* [Records]

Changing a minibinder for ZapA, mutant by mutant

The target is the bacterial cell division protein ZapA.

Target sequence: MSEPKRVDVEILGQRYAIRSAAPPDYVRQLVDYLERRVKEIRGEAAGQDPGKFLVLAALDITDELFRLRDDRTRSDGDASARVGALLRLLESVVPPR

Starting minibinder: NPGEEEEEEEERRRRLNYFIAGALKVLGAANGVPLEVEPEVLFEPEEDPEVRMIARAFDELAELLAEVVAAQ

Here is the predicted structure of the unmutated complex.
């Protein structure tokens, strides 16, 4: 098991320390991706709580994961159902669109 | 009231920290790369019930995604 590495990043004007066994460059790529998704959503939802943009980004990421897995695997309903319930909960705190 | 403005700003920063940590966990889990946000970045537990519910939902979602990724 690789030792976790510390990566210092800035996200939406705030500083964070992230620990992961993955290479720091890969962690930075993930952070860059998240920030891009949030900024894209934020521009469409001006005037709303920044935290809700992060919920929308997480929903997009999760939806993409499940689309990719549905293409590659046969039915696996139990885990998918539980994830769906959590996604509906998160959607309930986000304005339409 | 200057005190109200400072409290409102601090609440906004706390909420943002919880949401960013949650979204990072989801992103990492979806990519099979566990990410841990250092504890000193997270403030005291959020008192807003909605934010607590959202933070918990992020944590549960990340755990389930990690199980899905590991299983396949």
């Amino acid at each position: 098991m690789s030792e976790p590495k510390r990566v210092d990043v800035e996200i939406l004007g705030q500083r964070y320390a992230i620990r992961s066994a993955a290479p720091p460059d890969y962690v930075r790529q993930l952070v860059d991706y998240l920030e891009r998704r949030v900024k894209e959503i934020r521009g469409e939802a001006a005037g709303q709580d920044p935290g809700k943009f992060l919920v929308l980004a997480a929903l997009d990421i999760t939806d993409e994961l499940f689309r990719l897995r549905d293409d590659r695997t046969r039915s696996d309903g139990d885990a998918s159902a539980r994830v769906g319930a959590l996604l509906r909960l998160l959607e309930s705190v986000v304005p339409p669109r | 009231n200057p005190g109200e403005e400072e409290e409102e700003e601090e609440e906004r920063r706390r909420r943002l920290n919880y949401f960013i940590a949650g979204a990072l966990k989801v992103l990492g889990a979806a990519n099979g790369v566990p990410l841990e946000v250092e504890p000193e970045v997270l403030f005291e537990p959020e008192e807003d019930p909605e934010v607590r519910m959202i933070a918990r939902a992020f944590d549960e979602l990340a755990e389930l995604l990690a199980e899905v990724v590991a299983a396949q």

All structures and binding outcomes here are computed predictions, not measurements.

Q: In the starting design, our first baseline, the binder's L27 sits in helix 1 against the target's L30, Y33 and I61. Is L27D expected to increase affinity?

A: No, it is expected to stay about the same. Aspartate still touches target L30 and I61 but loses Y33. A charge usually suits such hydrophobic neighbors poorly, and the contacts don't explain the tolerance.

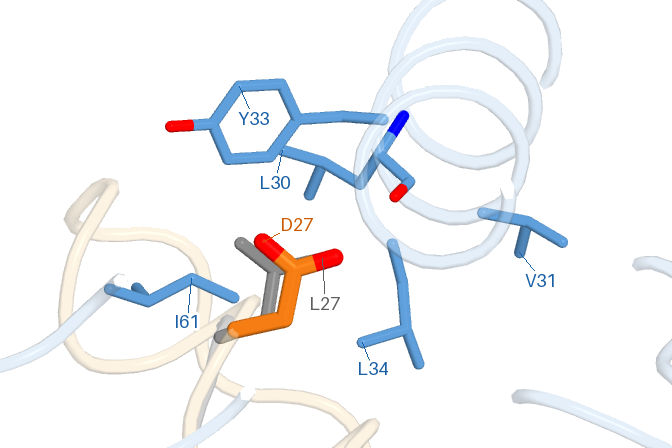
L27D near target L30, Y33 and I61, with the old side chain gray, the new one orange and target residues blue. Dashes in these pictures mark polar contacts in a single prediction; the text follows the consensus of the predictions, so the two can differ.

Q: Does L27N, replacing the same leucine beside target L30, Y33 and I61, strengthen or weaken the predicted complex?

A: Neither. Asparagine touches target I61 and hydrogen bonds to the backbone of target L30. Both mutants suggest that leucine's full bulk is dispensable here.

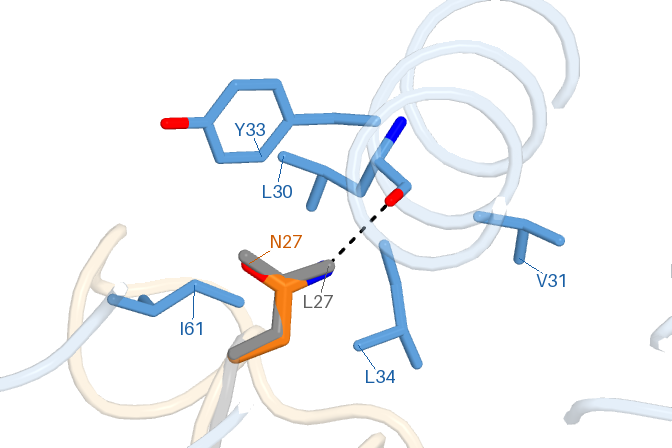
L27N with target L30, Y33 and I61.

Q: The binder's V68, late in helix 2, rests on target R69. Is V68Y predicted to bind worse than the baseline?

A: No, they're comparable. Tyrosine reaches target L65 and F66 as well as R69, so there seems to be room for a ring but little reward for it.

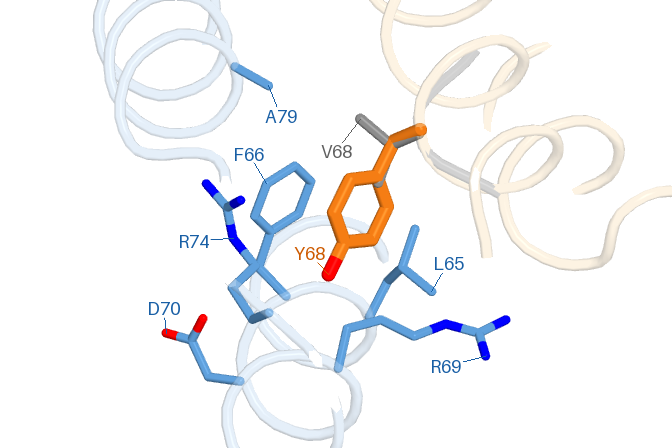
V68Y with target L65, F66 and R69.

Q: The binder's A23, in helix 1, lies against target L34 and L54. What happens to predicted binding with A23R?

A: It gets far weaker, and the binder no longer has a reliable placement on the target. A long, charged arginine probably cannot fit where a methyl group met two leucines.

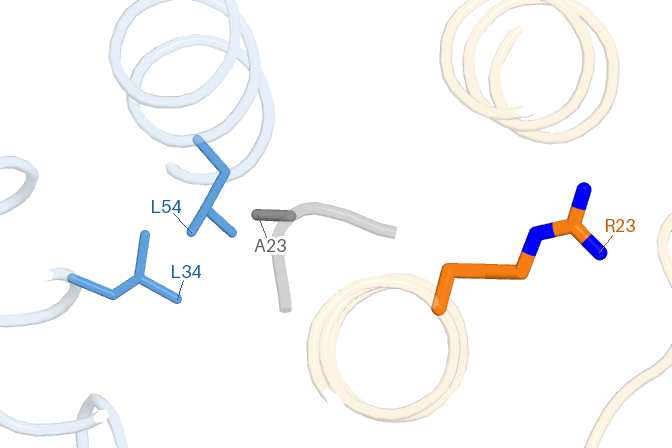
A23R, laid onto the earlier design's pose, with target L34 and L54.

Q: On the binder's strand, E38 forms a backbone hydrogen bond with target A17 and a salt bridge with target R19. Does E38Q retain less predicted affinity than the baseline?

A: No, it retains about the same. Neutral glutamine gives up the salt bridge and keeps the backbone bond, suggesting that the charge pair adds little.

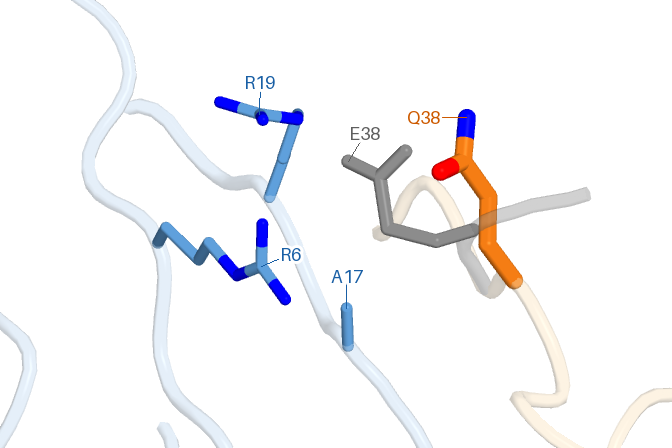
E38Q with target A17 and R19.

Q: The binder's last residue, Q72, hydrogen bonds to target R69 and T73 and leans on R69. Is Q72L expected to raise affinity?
--
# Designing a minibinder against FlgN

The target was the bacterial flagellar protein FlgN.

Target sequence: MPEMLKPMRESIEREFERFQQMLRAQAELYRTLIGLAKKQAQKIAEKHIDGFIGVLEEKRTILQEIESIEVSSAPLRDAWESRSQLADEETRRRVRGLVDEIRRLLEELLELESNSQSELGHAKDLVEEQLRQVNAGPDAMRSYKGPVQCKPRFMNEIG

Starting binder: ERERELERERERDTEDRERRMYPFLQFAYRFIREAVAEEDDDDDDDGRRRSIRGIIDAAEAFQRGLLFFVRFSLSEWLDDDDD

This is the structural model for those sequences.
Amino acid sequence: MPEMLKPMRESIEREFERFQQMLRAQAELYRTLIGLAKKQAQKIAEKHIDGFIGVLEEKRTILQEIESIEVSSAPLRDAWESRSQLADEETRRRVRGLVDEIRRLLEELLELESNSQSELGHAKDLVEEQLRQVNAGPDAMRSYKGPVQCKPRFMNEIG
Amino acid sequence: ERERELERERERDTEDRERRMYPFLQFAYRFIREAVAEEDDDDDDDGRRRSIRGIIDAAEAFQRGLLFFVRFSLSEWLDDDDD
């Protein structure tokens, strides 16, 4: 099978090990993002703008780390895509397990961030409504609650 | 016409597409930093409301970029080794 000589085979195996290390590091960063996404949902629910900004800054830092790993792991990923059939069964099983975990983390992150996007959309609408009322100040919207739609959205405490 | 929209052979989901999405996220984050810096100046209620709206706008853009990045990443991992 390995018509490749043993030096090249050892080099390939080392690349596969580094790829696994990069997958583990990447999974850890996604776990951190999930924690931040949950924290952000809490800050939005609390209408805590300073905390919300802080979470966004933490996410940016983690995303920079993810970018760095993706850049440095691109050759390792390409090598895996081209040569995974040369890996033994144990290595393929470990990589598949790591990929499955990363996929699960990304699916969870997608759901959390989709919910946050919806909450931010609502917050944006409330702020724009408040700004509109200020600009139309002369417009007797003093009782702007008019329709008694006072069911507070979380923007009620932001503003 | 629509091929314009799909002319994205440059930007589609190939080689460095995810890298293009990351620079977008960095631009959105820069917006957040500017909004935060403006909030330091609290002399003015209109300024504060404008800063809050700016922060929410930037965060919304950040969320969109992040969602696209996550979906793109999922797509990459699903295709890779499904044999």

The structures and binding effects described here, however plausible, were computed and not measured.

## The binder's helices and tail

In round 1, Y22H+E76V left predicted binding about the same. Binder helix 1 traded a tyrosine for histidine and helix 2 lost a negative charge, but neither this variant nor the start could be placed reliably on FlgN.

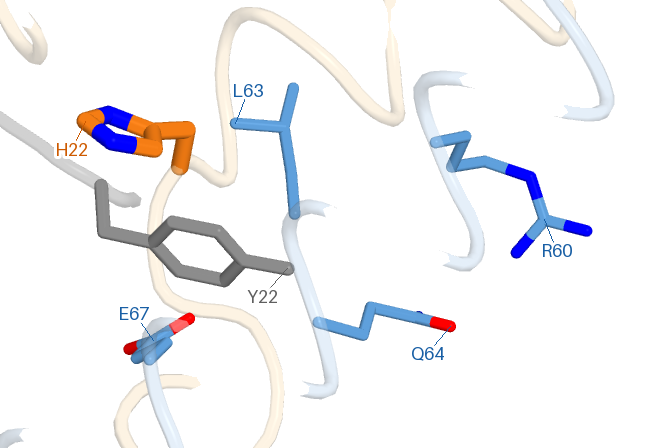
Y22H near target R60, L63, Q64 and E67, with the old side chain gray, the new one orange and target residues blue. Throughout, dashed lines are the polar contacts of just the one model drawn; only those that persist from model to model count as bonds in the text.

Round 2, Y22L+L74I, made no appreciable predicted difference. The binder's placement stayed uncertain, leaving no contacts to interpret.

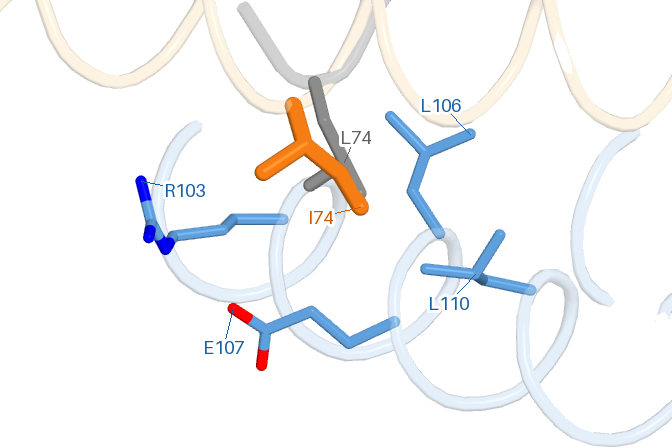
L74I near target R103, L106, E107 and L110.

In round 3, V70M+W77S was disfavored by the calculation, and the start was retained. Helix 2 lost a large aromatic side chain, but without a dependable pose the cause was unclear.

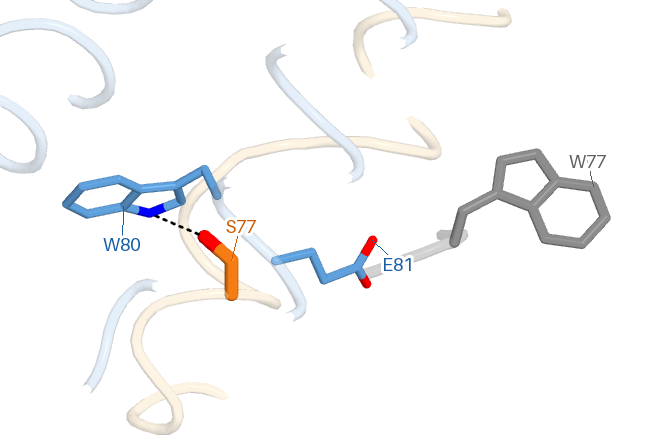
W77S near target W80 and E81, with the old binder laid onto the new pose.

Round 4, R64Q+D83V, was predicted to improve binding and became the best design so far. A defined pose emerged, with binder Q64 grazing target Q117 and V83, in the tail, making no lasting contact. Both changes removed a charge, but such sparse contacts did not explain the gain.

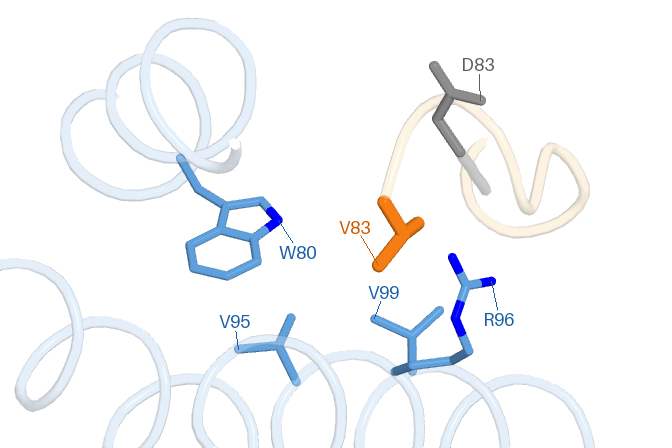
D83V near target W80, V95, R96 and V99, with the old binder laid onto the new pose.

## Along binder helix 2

* [Instructions to follow] Word for word, retype the lines in the entries above that run from the one with "Q: In the starting" through the one with "A: Neither. Asparagine". Both ends count; pictures do not.

* [Exercise answer]
Q: In the starting design, our first baseline, the binder's L27 sits in helix 1 against the target's L30, Y33 and I61. Is L27D expected to increase affinity?

A: No, it is expected to stay about the same. Aspartate still touches target L30 and I61 but loses Y33. A charge usually suits such hydrophobic neighbors poorly, and the contacts don't explain the tolerance.

L27D near target L30, Y33 and I61, with the old side chain gray, the new one orange and target residues blue. Dashes in these pictures mark polar contacts in a single prediction; the text follows the consensus of the predictions, so the two can differ.

Q: Does L27N, replacing the same leucine beside target L30, Y33 and I61, strengthen or weaken the predicted complex?

A: Neither. Asparagine touches target I61 and hydrogen bonds to the backbone of target L30. Both mutants suggest that leucine's full bulk is dispensable here.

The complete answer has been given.